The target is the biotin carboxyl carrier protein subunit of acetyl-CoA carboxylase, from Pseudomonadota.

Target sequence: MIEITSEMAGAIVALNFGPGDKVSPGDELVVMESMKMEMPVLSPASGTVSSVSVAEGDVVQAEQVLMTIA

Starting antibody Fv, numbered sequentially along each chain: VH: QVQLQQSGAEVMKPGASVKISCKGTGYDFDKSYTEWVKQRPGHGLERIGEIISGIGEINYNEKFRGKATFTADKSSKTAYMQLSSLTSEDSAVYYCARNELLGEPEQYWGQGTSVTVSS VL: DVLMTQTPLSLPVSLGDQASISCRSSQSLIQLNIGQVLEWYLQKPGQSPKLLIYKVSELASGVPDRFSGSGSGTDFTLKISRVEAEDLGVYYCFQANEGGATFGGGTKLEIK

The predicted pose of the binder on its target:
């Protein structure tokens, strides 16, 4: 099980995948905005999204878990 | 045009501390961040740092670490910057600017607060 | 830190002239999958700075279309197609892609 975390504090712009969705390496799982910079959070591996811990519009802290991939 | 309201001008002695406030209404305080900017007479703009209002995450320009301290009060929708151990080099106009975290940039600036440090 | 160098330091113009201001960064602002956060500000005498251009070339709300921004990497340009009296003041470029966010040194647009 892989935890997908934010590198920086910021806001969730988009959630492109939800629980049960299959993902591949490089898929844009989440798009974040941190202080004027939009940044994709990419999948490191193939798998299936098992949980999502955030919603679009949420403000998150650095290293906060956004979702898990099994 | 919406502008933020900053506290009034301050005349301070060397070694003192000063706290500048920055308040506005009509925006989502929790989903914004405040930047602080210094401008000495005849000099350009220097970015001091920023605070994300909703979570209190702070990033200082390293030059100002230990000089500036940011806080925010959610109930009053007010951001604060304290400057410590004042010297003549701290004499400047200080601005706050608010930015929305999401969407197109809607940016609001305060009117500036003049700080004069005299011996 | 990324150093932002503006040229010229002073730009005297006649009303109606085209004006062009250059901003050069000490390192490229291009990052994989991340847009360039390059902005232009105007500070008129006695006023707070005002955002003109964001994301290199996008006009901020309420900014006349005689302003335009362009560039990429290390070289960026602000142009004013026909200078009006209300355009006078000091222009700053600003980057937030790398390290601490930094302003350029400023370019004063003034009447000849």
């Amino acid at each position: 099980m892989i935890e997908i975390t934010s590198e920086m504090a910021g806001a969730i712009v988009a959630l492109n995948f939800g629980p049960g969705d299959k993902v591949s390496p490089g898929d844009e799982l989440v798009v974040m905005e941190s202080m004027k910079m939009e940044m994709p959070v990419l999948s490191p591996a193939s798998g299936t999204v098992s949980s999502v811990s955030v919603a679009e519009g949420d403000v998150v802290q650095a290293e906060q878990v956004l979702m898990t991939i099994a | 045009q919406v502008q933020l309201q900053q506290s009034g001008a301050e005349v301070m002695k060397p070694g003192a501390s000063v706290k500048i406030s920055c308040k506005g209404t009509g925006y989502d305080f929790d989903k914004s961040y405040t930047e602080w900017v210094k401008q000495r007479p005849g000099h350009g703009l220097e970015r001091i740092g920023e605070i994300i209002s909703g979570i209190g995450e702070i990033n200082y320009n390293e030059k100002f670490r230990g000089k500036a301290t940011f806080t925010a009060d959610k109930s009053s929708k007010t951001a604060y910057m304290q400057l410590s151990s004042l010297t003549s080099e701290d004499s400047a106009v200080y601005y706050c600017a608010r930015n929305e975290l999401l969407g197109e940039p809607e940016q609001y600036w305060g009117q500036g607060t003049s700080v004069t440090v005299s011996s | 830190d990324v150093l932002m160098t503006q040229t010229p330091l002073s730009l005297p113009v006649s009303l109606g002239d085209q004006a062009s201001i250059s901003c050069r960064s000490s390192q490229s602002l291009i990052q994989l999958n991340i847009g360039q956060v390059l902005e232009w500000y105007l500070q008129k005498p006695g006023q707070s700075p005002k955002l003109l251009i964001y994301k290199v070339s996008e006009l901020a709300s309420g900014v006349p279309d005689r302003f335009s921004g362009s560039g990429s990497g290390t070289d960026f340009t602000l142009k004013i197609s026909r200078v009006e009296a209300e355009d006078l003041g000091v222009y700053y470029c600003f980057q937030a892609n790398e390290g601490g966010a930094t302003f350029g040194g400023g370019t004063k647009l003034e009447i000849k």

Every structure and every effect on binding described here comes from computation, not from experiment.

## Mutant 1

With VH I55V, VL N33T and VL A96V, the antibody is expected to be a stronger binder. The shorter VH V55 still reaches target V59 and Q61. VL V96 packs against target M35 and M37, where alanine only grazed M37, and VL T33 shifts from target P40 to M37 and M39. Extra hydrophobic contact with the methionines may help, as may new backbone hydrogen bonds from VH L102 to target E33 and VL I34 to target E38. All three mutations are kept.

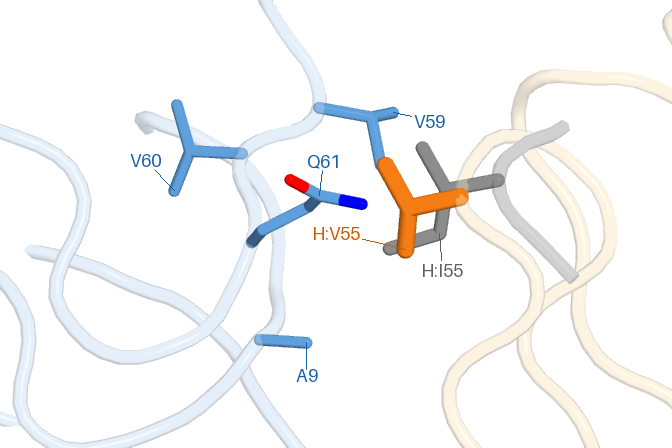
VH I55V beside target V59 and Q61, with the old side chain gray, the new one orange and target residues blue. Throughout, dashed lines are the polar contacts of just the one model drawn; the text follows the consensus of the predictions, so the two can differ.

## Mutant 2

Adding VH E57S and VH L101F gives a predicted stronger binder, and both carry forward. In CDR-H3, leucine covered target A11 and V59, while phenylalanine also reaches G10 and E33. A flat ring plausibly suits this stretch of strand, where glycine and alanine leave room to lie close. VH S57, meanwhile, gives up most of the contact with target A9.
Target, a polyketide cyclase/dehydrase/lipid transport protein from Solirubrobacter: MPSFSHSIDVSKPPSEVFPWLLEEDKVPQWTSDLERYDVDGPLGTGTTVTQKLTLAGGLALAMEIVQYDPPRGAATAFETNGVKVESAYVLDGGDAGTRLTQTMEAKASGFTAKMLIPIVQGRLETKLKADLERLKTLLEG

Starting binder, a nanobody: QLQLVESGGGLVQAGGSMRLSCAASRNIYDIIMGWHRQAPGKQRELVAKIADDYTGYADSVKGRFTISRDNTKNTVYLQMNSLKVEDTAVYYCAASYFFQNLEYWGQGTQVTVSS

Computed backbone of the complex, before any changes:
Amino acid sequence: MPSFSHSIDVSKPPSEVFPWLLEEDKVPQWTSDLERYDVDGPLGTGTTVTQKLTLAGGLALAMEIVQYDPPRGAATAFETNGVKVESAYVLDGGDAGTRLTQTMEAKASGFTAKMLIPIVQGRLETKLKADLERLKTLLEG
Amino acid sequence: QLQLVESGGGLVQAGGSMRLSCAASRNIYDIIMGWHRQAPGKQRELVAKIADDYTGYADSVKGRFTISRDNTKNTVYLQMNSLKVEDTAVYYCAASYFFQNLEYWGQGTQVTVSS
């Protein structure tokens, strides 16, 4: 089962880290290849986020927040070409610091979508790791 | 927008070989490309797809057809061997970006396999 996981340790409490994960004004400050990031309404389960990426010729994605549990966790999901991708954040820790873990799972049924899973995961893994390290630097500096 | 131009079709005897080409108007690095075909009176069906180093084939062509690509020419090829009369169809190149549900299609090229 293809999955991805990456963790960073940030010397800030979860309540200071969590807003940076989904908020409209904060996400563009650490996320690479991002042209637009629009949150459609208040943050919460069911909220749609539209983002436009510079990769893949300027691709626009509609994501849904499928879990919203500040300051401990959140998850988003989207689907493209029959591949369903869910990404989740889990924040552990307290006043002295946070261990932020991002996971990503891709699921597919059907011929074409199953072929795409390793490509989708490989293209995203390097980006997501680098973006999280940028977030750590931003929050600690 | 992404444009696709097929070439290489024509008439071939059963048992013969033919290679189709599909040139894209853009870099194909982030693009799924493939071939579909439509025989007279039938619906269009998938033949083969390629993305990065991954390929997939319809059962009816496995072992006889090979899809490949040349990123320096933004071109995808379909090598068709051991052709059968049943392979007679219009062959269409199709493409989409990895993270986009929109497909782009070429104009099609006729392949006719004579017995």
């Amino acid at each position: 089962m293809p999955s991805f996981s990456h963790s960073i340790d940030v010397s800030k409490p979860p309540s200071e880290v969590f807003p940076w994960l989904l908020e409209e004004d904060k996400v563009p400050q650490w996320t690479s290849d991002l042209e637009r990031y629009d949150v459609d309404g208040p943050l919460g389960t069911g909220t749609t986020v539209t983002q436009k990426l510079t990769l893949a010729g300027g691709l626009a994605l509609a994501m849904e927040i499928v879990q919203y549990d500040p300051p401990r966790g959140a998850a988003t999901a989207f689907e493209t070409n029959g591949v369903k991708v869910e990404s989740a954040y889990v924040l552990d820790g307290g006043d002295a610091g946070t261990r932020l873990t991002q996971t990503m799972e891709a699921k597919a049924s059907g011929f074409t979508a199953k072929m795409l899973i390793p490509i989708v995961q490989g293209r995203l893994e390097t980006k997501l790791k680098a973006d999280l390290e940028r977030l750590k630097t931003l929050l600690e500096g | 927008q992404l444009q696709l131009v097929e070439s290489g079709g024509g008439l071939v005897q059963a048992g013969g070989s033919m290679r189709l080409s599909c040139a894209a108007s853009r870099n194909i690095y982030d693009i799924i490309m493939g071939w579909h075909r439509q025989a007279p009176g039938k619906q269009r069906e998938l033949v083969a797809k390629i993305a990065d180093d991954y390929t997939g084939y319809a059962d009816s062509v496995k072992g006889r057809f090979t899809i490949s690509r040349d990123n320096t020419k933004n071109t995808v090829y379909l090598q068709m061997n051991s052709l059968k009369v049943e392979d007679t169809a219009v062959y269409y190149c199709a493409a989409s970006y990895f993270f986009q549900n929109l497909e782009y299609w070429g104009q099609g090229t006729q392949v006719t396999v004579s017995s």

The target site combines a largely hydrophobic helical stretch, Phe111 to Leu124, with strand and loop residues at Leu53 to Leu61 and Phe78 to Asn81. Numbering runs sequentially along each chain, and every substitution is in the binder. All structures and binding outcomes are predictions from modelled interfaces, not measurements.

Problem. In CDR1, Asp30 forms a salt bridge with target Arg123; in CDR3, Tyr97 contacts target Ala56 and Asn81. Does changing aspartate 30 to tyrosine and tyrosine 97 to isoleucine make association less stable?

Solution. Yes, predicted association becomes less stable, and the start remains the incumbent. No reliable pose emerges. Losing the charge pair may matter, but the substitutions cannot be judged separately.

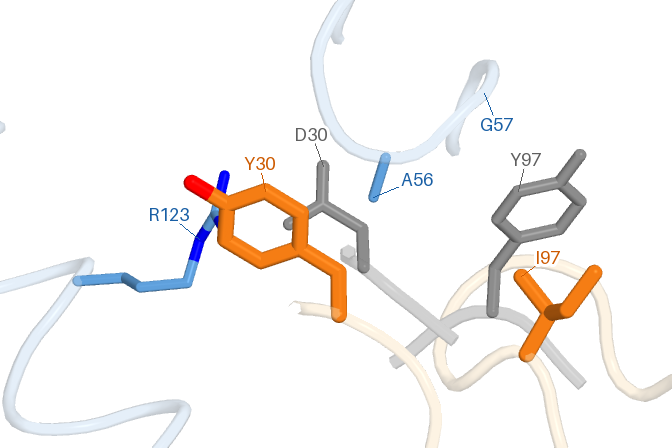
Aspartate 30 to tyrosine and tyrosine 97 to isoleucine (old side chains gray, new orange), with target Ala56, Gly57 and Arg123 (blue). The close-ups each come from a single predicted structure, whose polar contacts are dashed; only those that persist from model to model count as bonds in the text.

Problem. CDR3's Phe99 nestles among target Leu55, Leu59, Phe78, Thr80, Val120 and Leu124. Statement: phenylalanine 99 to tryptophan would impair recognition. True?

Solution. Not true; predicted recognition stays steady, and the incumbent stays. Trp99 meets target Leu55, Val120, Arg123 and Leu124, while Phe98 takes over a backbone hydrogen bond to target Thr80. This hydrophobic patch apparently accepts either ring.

+++

Lines with "QLQLVESGGGLVQAGGSMRLSCAASRNIYDIIMGWHRQAPGKQRELVAKIADDYTGYADSVKGRFTISRDNTKNTVYLQMNSLKVEDTAVYYCAASYFFQNLEYWGQGTQVTVSS" in them are what the answer must contain; copy each from the records above.

* [Result of the task]:
Starting binder, a nanobody: QLQLVESGGGLVQAGGSMRLSCAASRNIYDIIMGWHRQAPGKQRELVAKIADDYTGYADSVKGRFTISRDNTKNTVYLQMNSLKVEDTAVYYCAASYFFQNLEYWGQGTQVTVSS
Amino acid sequence: QLQLVESGGGLVQAGGSMRLSCAASRNIYDIIMGWHRQAPGKQRELVAKIADDYTGYADSVKGRFTISRDNTKNTVYLQMNSLKVEDTAVYYCAASYFFQNLEYWGQGTQVTVSS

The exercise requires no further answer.